Dataset entries:
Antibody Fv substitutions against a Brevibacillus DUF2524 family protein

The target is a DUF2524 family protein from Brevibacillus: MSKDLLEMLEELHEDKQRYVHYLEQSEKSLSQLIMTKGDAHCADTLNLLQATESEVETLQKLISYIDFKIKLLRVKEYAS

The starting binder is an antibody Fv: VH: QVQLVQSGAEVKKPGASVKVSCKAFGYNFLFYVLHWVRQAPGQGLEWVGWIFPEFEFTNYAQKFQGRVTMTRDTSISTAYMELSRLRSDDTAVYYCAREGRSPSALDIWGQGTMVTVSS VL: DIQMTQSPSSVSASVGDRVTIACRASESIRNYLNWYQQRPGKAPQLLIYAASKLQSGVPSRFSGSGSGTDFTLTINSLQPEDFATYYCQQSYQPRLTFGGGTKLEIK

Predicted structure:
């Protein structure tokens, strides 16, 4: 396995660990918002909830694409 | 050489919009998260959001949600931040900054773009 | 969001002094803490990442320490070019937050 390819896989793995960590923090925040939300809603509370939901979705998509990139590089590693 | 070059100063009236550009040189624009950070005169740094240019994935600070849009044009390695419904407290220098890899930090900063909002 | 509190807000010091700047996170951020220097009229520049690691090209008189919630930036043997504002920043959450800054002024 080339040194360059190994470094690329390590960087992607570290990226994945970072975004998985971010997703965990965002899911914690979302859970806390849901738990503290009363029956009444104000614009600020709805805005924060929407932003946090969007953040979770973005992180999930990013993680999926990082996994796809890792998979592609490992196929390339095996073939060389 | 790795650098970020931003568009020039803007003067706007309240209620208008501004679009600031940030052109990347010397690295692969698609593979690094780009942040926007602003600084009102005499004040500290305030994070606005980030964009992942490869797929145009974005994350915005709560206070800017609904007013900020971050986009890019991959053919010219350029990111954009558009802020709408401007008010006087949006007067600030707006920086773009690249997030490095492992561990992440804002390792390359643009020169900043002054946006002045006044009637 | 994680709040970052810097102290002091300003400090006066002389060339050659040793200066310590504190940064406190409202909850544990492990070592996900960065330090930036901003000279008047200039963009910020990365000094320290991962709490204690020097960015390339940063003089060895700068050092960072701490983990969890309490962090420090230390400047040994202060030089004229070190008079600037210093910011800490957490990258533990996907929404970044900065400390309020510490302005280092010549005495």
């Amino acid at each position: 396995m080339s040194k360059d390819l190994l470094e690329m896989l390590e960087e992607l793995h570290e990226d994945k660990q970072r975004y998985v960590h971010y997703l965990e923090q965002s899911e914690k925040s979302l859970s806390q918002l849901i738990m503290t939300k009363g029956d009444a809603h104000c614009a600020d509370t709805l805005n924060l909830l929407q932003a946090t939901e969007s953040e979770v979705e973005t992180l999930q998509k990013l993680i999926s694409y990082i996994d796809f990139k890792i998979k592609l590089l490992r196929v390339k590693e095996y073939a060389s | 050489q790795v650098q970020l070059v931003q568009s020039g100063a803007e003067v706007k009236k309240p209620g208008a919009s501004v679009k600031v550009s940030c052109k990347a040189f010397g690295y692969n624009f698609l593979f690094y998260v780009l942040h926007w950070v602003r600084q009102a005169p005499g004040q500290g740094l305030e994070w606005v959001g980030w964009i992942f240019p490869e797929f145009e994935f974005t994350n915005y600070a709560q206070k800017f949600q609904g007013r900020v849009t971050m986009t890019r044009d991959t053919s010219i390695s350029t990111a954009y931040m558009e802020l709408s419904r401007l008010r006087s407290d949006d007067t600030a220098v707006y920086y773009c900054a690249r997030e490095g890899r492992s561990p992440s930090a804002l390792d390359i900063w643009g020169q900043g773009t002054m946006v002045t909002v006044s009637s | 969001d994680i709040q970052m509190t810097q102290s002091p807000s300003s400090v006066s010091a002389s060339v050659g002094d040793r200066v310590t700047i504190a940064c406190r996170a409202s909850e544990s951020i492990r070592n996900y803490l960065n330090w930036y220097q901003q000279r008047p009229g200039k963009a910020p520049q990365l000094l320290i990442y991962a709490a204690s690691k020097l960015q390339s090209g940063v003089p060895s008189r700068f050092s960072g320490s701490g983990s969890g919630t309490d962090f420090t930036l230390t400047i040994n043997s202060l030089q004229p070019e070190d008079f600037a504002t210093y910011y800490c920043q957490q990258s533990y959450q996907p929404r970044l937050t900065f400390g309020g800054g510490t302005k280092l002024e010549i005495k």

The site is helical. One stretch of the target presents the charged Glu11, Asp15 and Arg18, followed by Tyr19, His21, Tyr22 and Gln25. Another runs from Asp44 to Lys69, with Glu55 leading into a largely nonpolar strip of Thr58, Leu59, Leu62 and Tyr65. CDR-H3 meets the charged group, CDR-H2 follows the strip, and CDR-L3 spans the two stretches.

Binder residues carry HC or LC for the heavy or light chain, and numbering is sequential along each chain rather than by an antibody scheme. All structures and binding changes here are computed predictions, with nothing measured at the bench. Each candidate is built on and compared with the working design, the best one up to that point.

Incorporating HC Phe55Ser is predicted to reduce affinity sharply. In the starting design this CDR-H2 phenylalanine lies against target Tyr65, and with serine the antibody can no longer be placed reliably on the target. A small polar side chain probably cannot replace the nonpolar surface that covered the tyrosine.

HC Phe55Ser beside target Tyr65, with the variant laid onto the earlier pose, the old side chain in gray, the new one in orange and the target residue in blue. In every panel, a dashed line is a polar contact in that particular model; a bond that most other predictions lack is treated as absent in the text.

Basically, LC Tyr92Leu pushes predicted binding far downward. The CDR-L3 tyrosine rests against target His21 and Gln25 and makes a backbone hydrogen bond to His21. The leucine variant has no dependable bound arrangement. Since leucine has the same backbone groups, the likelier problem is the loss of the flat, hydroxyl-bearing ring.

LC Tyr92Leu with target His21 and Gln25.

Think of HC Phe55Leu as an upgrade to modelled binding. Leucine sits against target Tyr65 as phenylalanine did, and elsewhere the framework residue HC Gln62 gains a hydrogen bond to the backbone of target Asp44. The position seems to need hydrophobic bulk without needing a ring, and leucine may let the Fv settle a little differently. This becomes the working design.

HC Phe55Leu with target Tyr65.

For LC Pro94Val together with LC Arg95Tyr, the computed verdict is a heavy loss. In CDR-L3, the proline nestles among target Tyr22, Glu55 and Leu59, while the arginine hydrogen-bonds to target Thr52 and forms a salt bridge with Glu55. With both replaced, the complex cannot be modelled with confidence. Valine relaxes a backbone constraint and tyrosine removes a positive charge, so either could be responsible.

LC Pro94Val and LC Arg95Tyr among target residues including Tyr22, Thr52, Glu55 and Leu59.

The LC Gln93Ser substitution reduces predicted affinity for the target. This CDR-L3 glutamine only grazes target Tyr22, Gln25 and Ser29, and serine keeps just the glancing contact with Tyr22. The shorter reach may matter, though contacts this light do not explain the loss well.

--

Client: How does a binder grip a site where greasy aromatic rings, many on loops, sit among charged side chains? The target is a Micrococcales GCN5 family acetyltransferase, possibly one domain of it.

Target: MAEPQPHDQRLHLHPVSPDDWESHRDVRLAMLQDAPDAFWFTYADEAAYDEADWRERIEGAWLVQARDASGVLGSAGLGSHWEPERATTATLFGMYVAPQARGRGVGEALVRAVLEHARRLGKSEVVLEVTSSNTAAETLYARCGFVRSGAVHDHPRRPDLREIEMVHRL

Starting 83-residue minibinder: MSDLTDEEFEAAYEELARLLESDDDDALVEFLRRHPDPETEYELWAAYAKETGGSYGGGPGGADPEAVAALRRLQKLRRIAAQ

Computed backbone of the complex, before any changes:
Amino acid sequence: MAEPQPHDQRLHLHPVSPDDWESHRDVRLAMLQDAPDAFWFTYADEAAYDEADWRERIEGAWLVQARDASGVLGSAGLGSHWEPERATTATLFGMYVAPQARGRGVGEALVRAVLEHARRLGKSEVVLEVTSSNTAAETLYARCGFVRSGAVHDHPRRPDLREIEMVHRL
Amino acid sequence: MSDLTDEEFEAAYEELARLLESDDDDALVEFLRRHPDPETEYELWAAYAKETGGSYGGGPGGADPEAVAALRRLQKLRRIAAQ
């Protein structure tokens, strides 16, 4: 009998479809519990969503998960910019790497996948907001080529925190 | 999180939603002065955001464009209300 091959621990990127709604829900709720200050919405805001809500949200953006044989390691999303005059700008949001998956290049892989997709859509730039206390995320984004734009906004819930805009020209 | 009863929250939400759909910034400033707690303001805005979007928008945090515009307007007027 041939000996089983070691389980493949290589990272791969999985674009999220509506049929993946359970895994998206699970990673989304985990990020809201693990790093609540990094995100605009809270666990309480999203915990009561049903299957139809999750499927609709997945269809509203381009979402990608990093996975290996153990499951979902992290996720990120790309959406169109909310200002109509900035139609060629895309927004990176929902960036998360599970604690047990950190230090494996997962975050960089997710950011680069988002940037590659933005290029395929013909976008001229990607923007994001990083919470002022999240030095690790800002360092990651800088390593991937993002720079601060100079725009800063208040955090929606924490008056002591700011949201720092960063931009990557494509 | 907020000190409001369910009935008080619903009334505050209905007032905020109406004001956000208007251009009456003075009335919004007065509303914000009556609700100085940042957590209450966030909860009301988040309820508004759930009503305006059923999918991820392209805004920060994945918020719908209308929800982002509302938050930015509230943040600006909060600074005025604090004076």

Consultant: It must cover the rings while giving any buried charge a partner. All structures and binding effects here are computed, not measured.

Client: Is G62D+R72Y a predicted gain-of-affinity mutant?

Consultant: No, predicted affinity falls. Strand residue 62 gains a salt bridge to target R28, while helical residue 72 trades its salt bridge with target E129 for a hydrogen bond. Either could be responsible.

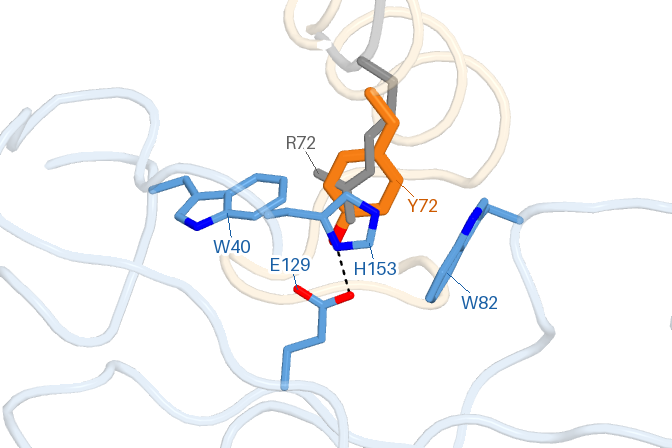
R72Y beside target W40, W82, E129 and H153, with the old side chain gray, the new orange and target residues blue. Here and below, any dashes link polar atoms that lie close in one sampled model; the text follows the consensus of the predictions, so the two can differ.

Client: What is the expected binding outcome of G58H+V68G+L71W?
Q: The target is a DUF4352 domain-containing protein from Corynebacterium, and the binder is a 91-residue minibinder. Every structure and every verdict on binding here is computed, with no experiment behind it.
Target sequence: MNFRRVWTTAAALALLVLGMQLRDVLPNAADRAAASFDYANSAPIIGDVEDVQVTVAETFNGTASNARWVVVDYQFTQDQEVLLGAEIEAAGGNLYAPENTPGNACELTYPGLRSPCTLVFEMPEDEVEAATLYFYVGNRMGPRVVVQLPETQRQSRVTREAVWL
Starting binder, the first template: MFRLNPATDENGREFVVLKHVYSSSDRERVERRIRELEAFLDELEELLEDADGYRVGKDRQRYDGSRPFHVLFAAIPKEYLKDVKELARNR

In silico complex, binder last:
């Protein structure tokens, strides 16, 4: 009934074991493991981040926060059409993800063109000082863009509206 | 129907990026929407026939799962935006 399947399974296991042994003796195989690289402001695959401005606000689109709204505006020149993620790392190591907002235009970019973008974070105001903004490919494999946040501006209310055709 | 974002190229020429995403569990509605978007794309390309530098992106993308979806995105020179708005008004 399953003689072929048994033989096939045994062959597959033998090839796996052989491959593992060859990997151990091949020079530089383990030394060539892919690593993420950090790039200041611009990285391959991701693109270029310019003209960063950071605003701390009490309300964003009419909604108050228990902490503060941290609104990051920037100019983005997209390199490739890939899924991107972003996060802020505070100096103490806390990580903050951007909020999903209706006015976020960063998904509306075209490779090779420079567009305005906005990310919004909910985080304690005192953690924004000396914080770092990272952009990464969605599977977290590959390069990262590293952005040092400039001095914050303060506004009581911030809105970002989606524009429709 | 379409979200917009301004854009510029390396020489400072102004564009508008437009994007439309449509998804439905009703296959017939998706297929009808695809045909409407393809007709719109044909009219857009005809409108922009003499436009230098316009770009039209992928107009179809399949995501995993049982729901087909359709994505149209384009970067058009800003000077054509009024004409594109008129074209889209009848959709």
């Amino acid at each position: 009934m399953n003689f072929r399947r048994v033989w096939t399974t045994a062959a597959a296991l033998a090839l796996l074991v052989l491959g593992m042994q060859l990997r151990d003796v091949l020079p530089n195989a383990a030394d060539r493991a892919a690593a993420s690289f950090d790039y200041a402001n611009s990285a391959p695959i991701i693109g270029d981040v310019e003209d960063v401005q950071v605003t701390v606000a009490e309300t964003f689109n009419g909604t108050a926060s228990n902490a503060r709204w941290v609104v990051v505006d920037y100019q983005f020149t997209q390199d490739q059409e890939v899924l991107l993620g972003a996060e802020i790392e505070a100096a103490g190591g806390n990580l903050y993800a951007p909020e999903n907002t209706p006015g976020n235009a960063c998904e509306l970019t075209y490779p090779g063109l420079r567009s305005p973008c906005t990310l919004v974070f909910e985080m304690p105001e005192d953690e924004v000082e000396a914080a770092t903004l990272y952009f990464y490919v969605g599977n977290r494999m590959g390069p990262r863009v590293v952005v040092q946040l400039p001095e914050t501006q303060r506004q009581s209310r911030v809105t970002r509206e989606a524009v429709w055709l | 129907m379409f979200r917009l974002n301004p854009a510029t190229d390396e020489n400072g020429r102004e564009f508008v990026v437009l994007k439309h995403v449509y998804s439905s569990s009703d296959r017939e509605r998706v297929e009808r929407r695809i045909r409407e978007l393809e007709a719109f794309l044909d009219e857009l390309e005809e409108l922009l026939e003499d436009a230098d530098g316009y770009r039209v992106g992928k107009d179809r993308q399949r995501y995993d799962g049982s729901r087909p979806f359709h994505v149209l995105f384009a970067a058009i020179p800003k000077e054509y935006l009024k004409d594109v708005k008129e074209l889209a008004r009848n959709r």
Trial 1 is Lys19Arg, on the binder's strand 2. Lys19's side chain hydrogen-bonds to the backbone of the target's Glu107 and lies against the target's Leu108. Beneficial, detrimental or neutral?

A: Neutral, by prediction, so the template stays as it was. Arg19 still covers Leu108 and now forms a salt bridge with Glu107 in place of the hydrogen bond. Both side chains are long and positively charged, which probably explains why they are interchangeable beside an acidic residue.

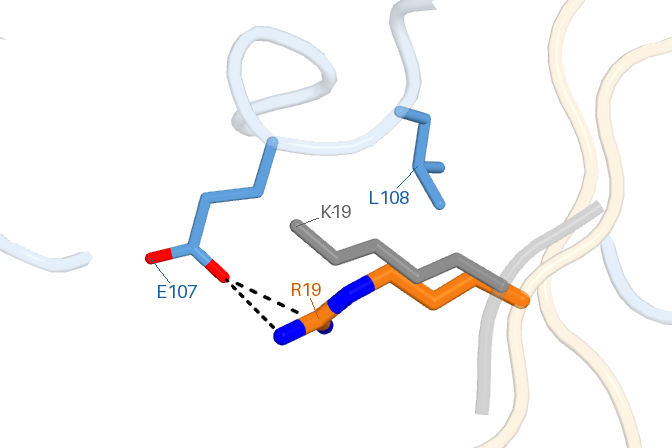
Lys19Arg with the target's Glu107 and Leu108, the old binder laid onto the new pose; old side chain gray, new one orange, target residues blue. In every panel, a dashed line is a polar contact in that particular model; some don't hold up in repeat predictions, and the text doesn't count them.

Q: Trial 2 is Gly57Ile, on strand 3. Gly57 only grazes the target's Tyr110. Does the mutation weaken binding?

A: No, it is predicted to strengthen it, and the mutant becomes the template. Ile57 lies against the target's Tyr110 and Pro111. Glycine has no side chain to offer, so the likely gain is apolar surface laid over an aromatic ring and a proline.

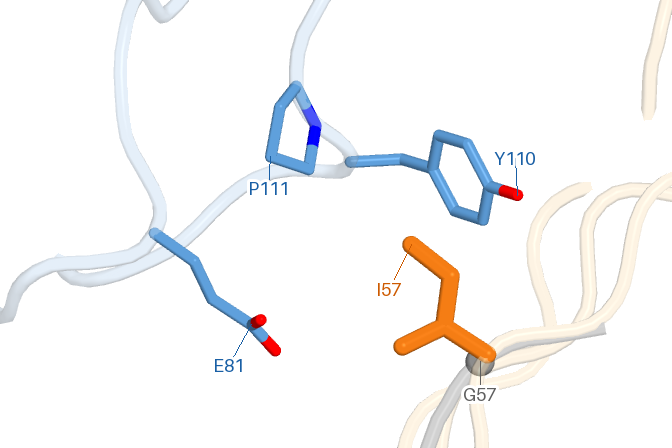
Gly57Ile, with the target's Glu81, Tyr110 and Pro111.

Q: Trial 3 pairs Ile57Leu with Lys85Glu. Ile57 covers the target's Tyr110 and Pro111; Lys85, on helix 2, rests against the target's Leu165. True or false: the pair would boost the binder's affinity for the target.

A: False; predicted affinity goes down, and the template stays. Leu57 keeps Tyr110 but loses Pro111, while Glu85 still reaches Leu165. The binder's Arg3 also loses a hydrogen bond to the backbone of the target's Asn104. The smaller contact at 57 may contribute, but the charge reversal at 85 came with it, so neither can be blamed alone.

--

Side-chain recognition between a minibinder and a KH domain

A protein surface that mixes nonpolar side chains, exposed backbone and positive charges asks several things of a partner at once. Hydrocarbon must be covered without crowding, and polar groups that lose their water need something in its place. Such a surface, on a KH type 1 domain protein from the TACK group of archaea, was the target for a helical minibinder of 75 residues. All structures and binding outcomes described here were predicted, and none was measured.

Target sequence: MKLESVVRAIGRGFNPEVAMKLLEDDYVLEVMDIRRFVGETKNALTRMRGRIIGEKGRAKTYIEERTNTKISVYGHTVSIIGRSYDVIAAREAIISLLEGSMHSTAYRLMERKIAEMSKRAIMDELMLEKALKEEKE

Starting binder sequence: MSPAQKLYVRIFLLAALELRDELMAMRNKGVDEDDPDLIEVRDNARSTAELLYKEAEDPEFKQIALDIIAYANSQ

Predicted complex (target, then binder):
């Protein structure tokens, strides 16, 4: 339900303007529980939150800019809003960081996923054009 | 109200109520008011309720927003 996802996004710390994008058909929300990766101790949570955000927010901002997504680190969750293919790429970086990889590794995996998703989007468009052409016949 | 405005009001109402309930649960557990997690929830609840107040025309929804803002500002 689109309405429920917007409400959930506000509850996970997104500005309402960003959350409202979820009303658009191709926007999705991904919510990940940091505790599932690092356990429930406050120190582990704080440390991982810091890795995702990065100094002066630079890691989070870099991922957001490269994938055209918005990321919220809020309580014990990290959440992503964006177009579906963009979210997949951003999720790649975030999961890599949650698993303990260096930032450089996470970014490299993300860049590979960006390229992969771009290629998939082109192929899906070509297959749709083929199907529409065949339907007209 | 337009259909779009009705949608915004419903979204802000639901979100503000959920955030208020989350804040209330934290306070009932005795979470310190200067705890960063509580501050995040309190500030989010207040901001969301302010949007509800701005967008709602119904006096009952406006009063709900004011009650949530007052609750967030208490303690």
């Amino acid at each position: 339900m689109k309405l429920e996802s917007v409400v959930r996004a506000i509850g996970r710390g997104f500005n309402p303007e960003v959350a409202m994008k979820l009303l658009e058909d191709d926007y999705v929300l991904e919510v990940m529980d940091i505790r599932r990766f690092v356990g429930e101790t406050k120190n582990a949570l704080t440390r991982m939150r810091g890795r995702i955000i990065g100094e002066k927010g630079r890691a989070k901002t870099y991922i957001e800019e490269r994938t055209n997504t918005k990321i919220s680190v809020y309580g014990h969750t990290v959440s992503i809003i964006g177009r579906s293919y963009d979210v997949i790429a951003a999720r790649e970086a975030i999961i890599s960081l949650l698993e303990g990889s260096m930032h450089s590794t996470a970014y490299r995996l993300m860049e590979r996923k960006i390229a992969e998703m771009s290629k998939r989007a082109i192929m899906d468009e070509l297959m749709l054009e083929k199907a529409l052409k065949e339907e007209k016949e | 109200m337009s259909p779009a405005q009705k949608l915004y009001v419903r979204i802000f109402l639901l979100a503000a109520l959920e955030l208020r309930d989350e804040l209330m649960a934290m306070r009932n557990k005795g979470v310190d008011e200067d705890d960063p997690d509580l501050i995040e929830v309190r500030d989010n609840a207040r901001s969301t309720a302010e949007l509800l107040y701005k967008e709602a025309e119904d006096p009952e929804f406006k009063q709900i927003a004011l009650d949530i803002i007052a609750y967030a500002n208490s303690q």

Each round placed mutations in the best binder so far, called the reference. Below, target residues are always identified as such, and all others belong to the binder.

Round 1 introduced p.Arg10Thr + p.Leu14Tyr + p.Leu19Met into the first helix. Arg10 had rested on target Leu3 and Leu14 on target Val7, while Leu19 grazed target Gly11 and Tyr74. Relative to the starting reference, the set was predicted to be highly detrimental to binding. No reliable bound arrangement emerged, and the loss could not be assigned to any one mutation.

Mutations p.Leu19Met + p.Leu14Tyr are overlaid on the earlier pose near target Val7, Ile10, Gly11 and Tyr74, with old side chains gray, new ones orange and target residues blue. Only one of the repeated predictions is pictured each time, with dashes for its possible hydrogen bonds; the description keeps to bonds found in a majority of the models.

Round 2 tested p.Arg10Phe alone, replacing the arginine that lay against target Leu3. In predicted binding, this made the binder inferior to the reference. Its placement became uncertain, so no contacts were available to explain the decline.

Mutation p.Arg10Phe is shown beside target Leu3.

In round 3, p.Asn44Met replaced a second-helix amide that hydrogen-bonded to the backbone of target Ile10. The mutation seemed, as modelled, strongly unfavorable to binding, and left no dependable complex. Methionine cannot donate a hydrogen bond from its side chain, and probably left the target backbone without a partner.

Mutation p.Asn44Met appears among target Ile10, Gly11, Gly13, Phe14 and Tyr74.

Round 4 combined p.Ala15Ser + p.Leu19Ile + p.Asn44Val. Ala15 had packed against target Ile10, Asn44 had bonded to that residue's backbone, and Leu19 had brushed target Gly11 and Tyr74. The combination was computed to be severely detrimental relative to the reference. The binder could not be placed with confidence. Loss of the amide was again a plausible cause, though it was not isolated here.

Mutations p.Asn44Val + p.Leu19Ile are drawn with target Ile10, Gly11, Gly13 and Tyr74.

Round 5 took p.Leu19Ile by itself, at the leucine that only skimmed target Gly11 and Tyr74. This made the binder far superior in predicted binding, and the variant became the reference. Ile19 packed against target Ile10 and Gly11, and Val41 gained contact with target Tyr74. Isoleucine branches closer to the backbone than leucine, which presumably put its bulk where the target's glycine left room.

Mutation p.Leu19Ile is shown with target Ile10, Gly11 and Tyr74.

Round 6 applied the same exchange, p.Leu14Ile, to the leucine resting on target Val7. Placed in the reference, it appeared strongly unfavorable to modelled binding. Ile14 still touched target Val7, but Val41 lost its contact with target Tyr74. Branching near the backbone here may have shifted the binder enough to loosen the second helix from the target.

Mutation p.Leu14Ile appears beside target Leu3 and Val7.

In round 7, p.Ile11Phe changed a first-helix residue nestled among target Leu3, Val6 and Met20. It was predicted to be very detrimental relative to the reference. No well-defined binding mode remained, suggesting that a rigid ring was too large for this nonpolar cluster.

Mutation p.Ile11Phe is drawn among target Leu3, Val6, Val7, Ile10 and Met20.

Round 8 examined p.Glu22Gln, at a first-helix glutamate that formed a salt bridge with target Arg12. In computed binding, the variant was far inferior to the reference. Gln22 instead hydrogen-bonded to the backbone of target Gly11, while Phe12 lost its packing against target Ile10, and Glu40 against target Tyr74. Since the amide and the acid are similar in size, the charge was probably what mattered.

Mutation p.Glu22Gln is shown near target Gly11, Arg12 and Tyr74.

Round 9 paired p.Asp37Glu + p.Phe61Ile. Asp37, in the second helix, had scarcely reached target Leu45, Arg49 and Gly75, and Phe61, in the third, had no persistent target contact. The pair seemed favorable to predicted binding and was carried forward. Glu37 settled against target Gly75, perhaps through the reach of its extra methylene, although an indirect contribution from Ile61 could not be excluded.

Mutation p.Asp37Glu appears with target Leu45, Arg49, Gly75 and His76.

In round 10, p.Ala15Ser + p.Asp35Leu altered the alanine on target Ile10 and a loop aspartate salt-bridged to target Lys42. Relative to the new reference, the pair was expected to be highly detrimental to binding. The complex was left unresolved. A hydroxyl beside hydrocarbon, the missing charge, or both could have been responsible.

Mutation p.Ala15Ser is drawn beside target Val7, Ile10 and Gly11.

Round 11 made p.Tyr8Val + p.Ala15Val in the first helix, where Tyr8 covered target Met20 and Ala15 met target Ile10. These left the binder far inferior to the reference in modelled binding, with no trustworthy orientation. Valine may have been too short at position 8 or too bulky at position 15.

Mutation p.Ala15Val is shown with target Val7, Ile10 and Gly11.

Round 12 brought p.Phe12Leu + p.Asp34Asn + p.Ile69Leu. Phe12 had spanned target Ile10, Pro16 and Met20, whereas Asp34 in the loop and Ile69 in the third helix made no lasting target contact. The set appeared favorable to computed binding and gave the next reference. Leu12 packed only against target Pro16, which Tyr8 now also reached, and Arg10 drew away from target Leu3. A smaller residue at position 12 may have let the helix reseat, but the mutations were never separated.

#### [What is needed]
Find and copy every line in the entries above where the string "tyrosine" occurs.

#### [Solution]
Incorporating HC Phe55Ser is predicted to reduce affinity sharply. In the starting design this CDR-H2 phenylalanine lies against target Tyr65, and with serine the antibody can no longer be placed reliably on the target. A small polar side chain probably cannot replace the nonpolar surface that covered the tyrosine.
Basically, LC Tyr92Leu pushes predicted binding far downward. The CDR-L3 tyrosine rests against target His21 and Gln25 and makes a backbone hydrogen bond to His21. The leucine variant has no dependable bound arrangement. Since leucine has the same backbone groups, the likelier problem is the loss of the flat, hydroxyl-bearing ring.
For LC Pro94Val together with LC Arg95Tyr, the computed verdict is a heavy loss. In CDR-L3, the proline nestles among target Tyr22, Glu55 and Leu59, while the arginine hydrogen-bonds to target Thr52 and forms a salt bridge with Glu55. With both replaced, the complex cannot be modelled with confidence. Valine relaxes a backbone constraint and tyrosine removes a positive charge, so either could be responsible.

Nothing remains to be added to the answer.